Tan Tianwei pointed out that the large-scale development of China's bio-manufacturing faces four major challenges:
Monoculture of raw material system: 90% of the projects rely on raw materials based on corn starch and other grains, with the utilization rate of non-grain raw materials being less than 5%, and the proportion of raw material costs exceeding 60%.
Lack of industrial adaptability: Laboratory strains have poor tolerance and low metabolic flux during large-scale production, and the success rate of engineering scale-up is less than 10%.
High separation and purification costs: The purity of monomers for bio-based materials needs to exceed 99.9%, and traditional processes result in costs accounting for more than 40%.

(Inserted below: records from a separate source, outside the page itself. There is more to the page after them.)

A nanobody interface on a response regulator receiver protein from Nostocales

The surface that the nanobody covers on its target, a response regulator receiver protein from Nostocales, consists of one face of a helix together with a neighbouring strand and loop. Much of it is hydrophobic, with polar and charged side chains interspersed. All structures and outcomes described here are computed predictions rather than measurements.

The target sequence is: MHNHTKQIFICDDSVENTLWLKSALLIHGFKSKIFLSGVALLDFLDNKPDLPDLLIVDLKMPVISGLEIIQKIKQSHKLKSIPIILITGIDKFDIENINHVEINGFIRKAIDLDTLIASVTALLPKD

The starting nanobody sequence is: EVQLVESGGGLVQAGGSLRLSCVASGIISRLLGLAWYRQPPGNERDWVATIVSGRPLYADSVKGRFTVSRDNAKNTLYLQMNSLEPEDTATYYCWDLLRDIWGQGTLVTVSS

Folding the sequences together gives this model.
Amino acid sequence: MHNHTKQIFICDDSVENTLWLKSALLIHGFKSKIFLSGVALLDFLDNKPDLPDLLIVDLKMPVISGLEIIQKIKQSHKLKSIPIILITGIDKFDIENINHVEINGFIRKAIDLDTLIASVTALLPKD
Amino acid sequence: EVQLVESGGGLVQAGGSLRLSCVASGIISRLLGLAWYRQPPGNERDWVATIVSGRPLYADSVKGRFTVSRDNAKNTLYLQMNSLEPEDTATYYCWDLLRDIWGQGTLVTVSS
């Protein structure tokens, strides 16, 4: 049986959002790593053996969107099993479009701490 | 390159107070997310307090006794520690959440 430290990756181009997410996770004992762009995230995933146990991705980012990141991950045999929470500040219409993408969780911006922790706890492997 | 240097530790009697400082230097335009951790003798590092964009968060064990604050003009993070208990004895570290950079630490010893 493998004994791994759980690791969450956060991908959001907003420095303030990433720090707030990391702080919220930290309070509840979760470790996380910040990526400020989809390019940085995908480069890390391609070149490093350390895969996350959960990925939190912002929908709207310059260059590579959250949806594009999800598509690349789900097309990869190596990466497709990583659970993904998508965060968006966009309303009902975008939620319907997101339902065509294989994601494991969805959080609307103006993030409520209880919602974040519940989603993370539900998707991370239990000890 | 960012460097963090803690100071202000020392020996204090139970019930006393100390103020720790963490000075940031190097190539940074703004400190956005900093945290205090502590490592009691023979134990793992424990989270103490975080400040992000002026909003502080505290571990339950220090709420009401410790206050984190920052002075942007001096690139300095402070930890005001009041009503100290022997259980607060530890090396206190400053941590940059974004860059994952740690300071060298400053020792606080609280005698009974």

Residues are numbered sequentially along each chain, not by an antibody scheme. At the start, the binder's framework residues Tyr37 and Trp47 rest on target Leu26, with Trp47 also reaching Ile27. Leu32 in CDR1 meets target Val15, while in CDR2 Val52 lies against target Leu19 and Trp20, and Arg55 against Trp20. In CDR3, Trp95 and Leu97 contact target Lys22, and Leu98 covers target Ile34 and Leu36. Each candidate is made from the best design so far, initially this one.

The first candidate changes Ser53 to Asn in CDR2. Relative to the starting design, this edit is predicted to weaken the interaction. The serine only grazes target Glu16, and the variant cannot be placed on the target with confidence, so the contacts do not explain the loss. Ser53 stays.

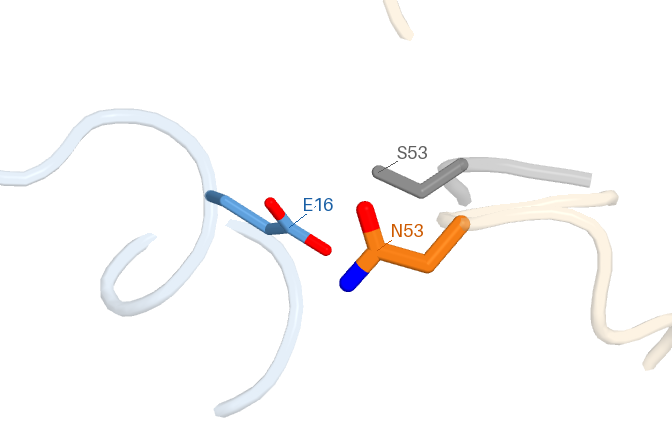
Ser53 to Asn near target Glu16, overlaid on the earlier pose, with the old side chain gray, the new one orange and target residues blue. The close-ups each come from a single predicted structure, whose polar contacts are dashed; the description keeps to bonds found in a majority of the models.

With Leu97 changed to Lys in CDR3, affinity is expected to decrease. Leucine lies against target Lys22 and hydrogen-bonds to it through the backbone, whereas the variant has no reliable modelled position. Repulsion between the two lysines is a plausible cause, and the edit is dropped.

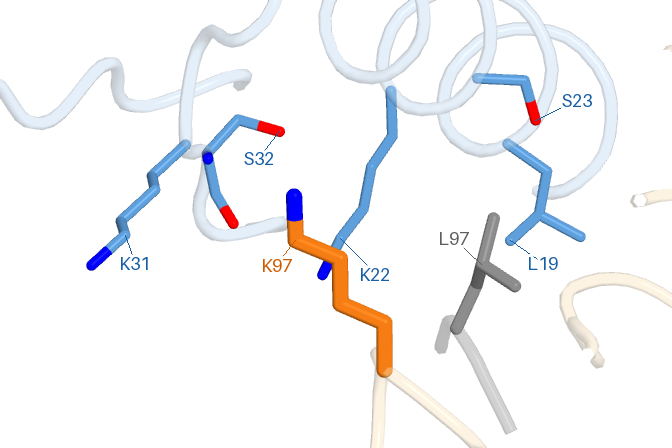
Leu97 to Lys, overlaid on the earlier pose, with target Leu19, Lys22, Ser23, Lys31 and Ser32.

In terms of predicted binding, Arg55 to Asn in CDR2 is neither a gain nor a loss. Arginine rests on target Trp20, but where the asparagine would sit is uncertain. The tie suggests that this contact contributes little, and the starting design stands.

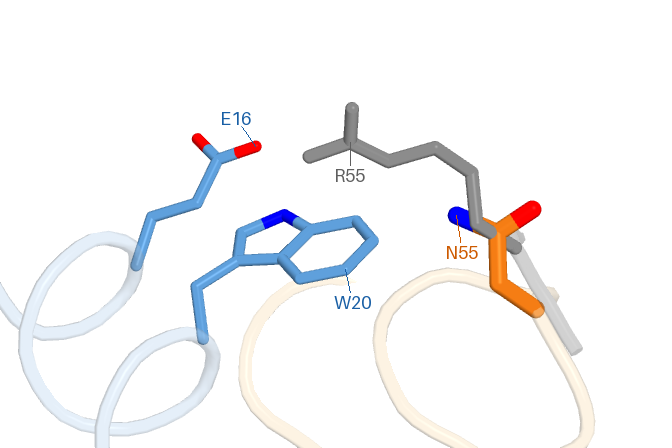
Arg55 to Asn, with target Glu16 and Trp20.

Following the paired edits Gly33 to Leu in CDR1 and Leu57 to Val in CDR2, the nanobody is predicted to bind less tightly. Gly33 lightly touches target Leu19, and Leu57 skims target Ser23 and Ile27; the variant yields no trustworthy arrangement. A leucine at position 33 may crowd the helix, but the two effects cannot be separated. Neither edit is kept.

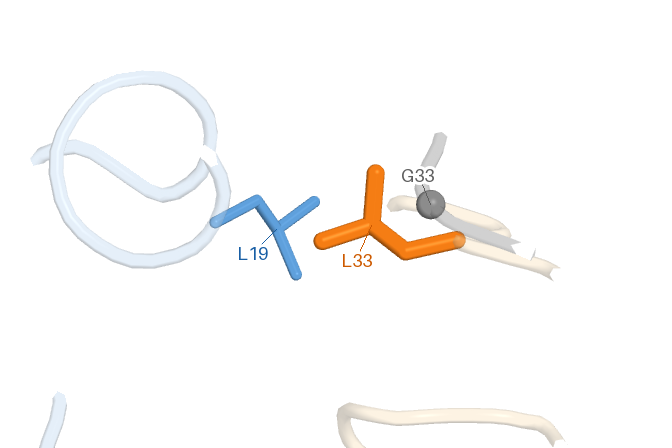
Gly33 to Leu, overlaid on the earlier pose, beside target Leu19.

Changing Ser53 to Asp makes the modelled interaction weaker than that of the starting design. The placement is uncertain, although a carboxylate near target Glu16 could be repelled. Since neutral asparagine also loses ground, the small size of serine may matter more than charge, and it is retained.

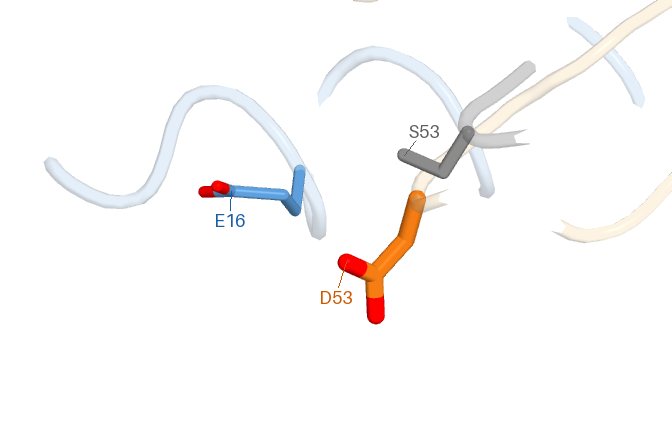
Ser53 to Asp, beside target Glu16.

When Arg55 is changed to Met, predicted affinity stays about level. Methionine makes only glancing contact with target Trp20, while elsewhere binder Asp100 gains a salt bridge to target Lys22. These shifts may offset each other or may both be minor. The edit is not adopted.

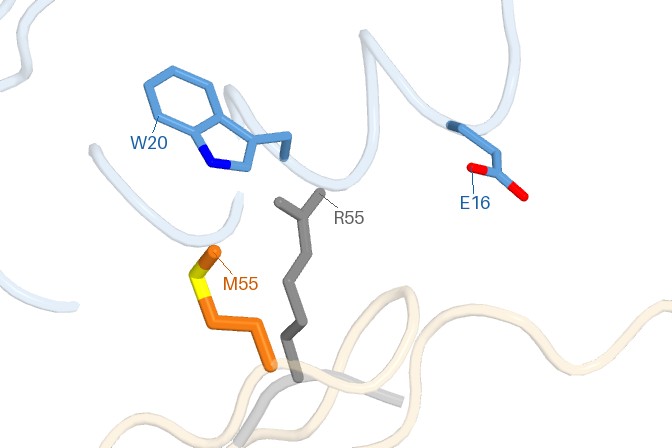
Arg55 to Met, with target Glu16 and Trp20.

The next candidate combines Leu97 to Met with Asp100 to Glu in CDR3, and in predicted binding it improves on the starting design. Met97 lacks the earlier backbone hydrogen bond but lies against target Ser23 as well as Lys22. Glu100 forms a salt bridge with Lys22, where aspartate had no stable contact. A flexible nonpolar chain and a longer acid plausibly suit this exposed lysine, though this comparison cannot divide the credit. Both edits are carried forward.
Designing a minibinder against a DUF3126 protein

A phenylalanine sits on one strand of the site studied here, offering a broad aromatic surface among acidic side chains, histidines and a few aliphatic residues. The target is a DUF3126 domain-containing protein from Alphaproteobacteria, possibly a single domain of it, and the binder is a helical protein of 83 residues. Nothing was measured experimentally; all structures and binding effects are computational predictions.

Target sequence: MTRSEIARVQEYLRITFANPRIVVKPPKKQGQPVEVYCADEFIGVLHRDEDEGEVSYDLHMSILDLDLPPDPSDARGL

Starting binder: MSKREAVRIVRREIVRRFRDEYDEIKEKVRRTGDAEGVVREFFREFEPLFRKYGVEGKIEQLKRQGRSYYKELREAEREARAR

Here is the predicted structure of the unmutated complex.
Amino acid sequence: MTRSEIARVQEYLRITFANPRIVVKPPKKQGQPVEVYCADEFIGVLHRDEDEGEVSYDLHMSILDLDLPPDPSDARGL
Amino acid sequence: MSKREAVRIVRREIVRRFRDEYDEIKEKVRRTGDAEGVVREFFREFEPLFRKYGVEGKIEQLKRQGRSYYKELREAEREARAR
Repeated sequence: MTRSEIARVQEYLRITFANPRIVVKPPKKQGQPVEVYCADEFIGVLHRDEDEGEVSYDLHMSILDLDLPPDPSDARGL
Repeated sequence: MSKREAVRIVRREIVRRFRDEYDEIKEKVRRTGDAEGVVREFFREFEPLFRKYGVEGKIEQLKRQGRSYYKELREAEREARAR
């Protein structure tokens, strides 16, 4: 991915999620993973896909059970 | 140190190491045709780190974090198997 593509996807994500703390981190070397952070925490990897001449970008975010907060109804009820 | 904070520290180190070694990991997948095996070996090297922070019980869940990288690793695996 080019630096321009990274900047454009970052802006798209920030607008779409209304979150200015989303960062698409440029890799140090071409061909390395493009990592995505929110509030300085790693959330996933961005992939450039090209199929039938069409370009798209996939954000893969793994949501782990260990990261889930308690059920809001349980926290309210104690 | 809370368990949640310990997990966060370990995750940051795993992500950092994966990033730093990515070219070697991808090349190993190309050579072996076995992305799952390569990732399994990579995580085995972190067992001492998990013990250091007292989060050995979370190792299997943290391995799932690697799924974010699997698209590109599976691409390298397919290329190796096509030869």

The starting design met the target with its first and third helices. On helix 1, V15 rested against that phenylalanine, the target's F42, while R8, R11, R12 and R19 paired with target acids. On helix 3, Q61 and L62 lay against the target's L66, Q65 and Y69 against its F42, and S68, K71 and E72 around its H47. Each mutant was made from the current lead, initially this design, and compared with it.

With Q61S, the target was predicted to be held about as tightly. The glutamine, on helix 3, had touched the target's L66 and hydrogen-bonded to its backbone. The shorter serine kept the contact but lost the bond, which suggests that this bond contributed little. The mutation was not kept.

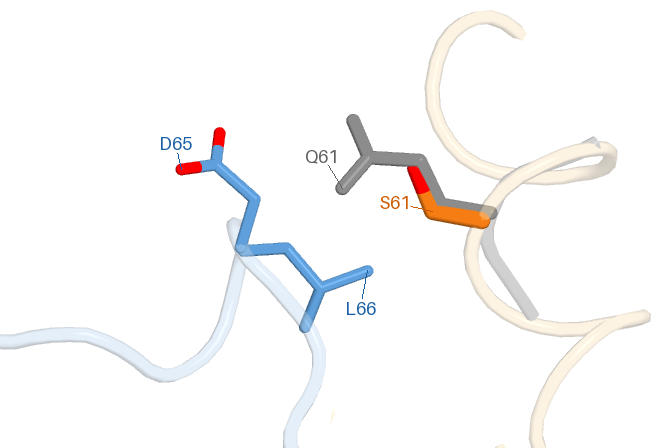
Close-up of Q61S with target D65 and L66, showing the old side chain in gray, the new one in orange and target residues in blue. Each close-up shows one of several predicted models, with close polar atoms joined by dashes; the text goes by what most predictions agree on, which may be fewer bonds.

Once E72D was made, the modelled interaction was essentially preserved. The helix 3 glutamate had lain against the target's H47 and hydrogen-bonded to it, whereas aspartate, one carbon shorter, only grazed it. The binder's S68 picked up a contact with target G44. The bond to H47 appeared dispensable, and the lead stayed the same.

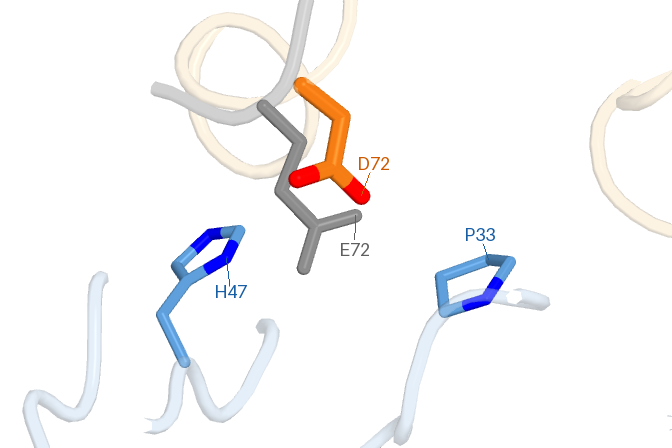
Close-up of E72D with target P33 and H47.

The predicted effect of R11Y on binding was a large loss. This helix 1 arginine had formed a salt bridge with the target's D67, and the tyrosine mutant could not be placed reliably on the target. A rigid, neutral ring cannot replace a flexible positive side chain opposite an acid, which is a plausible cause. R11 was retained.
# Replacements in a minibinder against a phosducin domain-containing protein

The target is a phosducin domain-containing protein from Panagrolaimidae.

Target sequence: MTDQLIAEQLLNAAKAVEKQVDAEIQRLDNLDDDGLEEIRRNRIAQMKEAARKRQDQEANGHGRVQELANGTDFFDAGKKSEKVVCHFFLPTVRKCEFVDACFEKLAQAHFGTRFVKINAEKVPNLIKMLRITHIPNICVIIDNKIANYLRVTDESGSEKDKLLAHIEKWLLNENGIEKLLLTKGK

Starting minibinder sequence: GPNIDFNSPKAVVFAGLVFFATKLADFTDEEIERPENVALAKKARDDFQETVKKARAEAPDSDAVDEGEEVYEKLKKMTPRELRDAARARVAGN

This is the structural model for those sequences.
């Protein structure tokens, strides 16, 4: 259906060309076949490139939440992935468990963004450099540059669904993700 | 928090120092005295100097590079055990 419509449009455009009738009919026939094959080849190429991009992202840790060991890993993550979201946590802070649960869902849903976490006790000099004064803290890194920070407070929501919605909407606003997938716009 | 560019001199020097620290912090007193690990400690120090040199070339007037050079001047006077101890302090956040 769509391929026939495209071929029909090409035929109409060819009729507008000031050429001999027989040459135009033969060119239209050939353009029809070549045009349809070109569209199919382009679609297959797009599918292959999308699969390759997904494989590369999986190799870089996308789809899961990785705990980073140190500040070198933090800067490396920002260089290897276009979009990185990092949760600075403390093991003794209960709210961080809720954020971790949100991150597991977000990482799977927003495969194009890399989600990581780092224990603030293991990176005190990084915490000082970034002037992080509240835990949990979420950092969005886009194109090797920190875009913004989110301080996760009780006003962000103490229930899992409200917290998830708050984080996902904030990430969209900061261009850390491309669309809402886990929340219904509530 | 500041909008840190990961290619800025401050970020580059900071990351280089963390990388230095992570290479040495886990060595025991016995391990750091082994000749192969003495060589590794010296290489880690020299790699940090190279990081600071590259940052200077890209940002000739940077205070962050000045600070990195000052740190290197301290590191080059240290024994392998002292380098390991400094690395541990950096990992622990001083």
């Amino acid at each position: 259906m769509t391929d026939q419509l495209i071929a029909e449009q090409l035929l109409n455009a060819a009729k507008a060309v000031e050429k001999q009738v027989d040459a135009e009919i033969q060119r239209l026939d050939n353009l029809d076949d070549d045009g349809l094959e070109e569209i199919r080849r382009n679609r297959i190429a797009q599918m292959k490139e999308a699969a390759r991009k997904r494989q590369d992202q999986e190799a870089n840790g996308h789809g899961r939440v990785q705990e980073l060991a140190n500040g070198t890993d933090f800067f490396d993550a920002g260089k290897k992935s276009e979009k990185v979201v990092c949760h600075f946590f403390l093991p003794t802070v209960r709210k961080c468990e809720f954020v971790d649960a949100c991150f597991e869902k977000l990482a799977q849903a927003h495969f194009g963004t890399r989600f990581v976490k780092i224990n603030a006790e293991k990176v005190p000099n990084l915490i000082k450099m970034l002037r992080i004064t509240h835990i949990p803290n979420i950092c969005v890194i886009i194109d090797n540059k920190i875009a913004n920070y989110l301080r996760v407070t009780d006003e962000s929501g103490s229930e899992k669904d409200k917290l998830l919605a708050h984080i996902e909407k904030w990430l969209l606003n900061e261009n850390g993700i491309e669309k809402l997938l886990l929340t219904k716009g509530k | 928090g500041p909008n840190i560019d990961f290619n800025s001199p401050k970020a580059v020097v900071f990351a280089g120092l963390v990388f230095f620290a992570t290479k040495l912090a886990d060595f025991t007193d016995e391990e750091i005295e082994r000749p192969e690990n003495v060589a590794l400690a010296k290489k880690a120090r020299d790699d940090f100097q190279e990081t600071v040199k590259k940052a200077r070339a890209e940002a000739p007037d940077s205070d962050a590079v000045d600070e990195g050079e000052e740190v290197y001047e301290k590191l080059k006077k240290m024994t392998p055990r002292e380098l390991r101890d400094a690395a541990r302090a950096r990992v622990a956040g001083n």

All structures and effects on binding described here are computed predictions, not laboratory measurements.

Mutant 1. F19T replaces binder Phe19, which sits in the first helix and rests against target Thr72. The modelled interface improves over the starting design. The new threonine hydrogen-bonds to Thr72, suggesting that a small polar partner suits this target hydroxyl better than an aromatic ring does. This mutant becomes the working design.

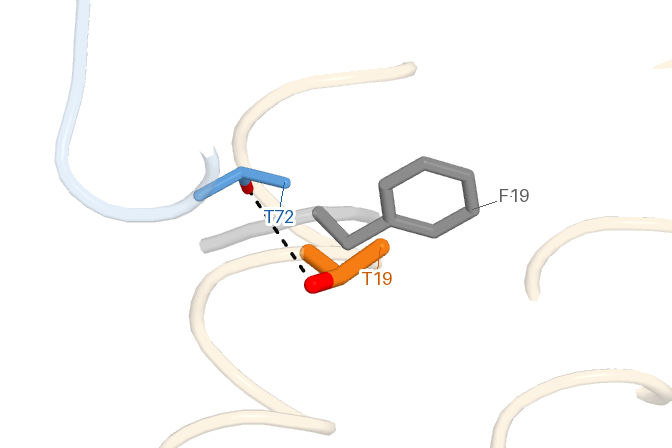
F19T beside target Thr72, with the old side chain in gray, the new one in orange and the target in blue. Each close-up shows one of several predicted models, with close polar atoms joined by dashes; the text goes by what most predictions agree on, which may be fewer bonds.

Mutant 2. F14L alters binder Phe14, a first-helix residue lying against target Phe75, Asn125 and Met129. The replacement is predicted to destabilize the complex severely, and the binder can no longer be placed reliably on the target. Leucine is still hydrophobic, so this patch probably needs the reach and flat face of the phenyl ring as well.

The economic performance of the product is lacking: there are few high-value-added categories, there is a structural overcapacity in fermentation production, and the market access for new products is slow.
Development suggestions: Build an independent and controllable industrial ecosystem.
Tan Tianwei proposed that China needs to design a "raw materials - catalysts - processes - products" collaborative system from the perspective of the entire industrial chain.
Breakthrough in fundamental technologies: Focus on the research and development of enzyme and cell design tools, build a database and strain library with independent intellectual property rights, and develop specialized equipment such as high-throughput DNA synthesizers.
Reconstruct raw material supply: Develop utilization technologies for non-grain raw materials such as lignocellulose and carbon dioxide to reduce reliance on grain.
Strengthen the pilot-scale platform: Build a universal pilot-scale base, provide full-chain services, and compress the technology conversion cycle to 3-5 years.
Optimize the policy ecosystem: Establish pilot zones for experimentation in regions such as the Beijing-Tianjin-Hebei area and the Yangtze River Delta, improve the standards for new products entering the market and the carbon trading mechanism, and enhance industrial competitiveness.
According to McKinsey's prediction, 60% of global products can be produced through biomanufacturing, which will directly generate about 4 trillion US dollars in economic value in the next 10 to 20 years. Whether China can seize this opportunity depends on the coordinated advancement of technological breakthroughs and industrial ecosystems.